I do think functional programming is hard for object oriented developers. But I don't think it's necessarily harder to learn than object oriented programming was. I just think it's new. The problem is that we're going to teach a new generation of programmers not just functional programming, but also advanced concepts like concurrency and distribution, and maybe higher level abstractions like type classes or macros or things like that. It's hard to learn so many new concepts at once.
iTuring: As a coder, what is the most efficient way to find the most suited language for oneself?
Code in different languages! Use a language to write something non-trivial. You'll become a better programmer, and even a better person.

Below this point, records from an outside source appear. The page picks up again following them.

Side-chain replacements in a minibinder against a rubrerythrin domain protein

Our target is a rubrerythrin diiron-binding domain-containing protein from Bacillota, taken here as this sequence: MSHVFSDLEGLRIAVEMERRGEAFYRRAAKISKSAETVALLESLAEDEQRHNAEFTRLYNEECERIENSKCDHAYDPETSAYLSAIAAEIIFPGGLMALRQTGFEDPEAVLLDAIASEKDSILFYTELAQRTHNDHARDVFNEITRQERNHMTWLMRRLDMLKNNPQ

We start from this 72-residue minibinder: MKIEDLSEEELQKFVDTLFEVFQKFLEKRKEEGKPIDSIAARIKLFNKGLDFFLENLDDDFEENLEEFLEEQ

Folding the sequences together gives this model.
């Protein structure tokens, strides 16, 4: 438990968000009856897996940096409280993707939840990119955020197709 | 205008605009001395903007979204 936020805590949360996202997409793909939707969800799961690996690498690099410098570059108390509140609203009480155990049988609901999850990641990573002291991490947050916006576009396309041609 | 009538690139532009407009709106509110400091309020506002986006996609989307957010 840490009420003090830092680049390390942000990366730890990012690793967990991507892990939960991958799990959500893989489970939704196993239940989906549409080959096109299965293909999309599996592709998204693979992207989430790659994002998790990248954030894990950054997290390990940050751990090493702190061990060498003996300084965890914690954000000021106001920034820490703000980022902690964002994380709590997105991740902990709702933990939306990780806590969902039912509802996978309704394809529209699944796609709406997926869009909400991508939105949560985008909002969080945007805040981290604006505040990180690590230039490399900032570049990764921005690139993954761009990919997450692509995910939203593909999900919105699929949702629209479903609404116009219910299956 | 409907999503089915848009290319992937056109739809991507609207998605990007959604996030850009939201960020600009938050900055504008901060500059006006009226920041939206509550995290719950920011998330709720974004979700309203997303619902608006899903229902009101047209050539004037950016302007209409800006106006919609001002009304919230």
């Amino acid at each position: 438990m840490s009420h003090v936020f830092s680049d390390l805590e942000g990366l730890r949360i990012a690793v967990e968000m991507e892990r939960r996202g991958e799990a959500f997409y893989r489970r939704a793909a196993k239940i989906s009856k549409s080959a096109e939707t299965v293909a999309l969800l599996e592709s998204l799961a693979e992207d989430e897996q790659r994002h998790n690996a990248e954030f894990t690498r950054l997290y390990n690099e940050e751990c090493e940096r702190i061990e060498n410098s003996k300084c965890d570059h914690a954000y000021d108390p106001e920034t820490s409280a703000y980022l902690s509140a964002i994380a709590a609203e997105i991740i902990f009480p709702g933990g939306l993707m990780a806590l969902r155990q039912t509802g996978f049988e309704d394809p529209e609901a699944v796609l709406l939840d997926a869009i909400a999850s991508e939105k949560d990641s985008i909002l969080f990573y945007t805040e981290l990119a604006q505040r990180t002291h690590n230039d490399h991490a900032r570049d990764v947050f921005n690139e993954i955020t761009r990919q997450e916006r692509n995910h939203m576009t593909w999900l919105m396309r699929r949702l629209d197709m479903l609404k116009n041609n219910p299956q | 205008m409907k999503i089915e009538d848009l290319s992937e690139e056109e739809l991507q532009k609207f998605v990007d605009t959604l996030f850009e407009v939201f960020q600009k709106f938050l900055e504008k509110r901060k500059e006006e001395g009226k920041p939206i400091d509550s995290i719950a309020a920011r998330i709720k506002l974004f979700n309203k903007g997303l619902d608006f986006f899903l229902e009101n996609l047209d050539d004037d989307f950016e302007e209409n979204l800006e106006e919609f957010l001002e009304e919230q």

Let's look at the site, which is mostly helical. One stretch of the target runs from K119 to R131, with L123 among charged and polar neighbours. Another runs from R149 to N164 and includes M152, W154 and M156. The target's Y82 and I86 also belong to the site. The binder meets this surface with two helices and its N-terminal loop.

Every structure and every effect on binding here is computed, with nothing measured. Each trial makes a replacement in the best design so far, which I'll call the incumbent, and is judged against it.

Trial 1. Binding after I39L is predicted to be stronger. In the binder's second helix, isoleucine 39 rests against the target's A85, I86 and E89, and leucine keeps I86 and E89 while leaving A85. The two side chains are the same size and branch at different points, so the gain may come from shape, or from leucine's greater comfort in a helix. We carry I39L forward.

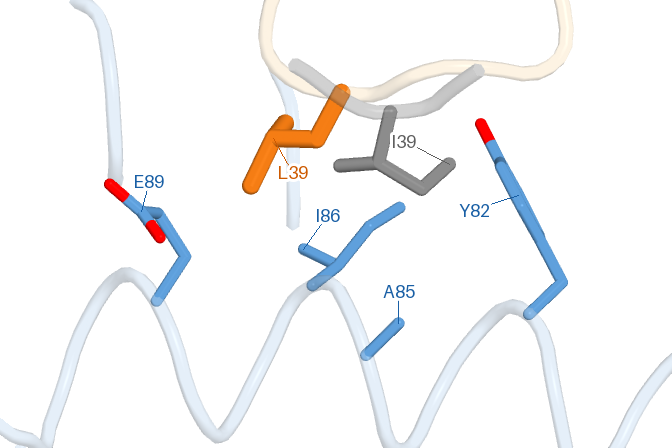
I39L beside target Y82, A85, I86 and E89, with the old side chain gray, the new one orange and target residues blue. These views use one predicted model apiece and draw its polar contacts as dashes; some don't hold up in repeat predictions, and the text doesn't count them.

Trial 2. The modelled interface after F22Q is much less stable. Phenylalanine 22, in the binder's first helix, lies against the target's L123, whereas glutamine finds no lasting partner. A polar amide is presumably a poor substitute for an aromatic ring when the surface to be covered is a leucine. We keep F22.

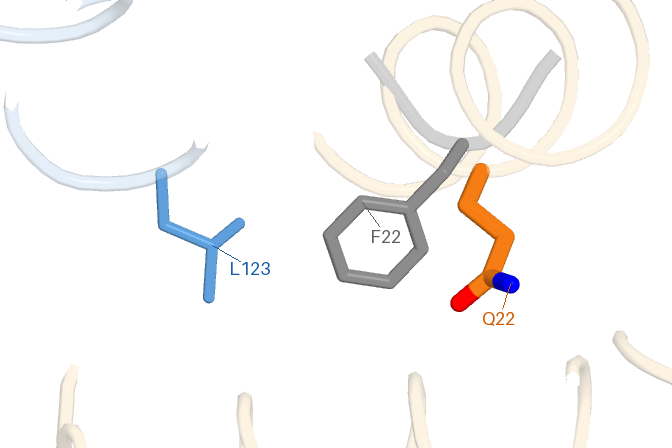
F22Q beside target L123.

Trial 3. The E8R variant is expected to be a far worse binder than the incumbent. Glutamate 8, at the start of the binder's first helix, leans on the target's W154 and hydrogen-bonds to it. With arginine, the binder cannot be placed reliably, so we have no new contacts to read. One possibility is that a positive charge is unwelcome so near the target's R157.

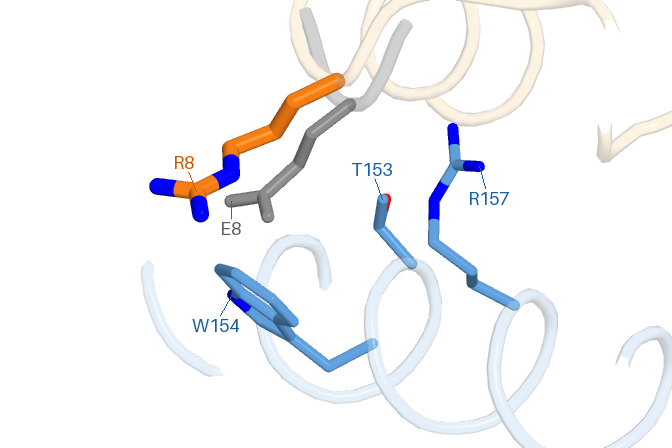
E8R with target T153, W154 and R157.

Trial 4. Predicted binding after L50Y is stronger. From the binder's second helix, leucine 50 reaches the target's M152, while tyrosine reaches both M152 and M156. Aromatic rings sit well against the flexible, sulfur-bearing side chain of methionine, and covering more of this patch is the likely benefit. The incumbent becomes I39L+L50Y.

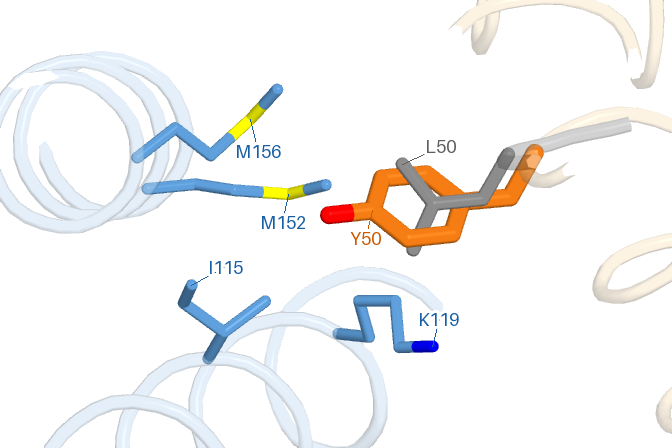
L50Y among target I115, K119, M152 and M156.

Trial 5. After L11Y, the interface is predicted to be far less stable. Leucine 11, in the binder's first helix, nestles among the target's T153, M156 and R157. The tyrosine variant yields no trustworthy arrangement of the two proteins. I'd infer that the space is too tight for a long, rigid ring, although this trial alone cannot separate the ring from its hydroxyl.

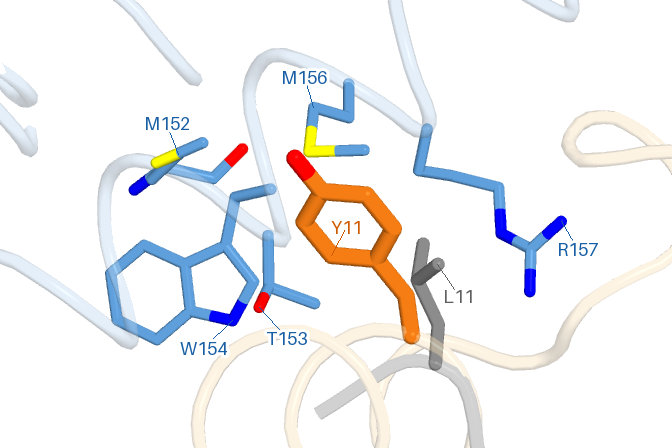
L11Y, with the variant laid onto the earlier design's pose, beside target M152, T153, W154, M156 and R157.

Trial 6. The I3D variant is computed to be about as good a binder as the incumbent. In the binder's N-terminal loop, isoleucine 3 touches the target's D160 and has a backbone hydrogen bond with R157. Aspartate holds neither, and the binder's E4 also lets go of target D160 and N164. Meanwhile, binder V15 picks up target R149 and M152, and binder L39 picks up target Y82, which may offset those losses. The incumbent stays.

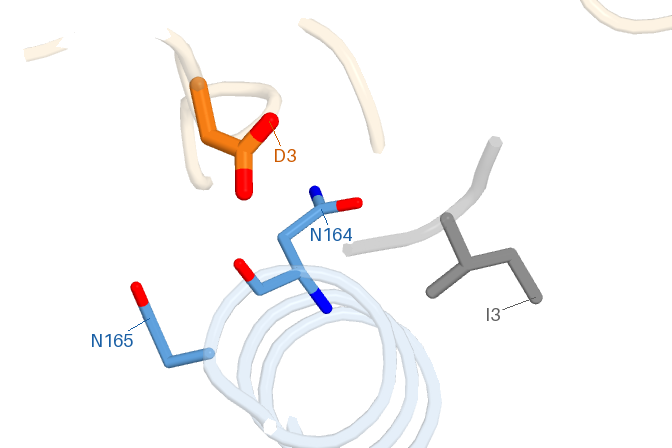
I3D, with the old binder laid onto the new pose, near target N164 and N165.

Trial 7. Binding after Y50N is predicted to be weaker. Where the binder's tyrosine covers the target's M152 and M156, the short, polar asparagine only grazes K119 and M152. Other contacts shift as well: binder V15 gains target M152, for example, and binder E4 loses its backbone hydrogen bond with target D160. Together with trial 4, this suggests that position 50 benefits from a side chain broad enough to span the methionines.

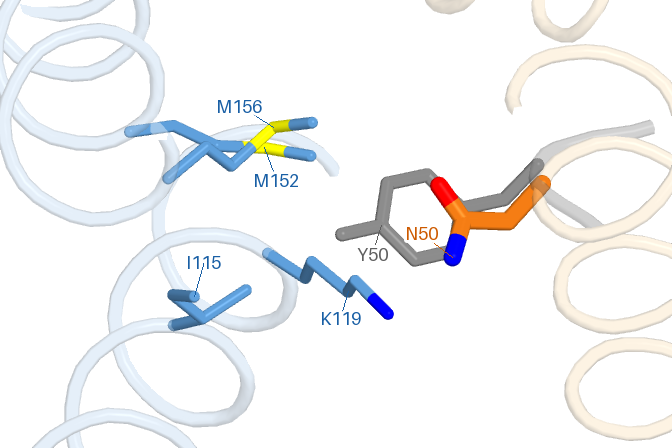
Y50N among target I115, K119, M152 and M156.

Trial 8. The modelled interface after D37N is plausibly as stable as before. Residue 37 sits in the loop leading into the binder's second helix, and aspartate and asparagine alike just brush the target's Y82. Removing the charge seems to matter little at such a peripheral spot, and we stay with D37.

iTuring: Why does your team choose Elixir as your working language? It takes courage for a whole team to adopt a minority language, what unique advantages has it brought? Is there anything to look out (as advice for other teams who have interests in adopting minority languages)?
Our team loves Ruby, because it is so productive. The metaprogramming is excellent, and the syntax and features feel natural. The tooling is excellent. Still, we were hitting a wall because when we had to solve concurrency problems, the language was holding us back. We expected this problem to continue, and get worse over time.
Elixir provides the higher level abstractions, but still maintains the joy that Matz built into Ruby. It also provides the concurrency enabled by Erlang, and the models for monitoring and failure that we love.
I don't think other teams will need to be nudged very hard to adapt new languages, because the new hardware designs will make it obvious soon that the old languages are no longer getting it done. My advice is to try out languages and see how well you need them to fit the problems you need to solve. Finally, take your time. It took us two years to choose functional programming and Elixir. It will take a while to move our most important production systems to it.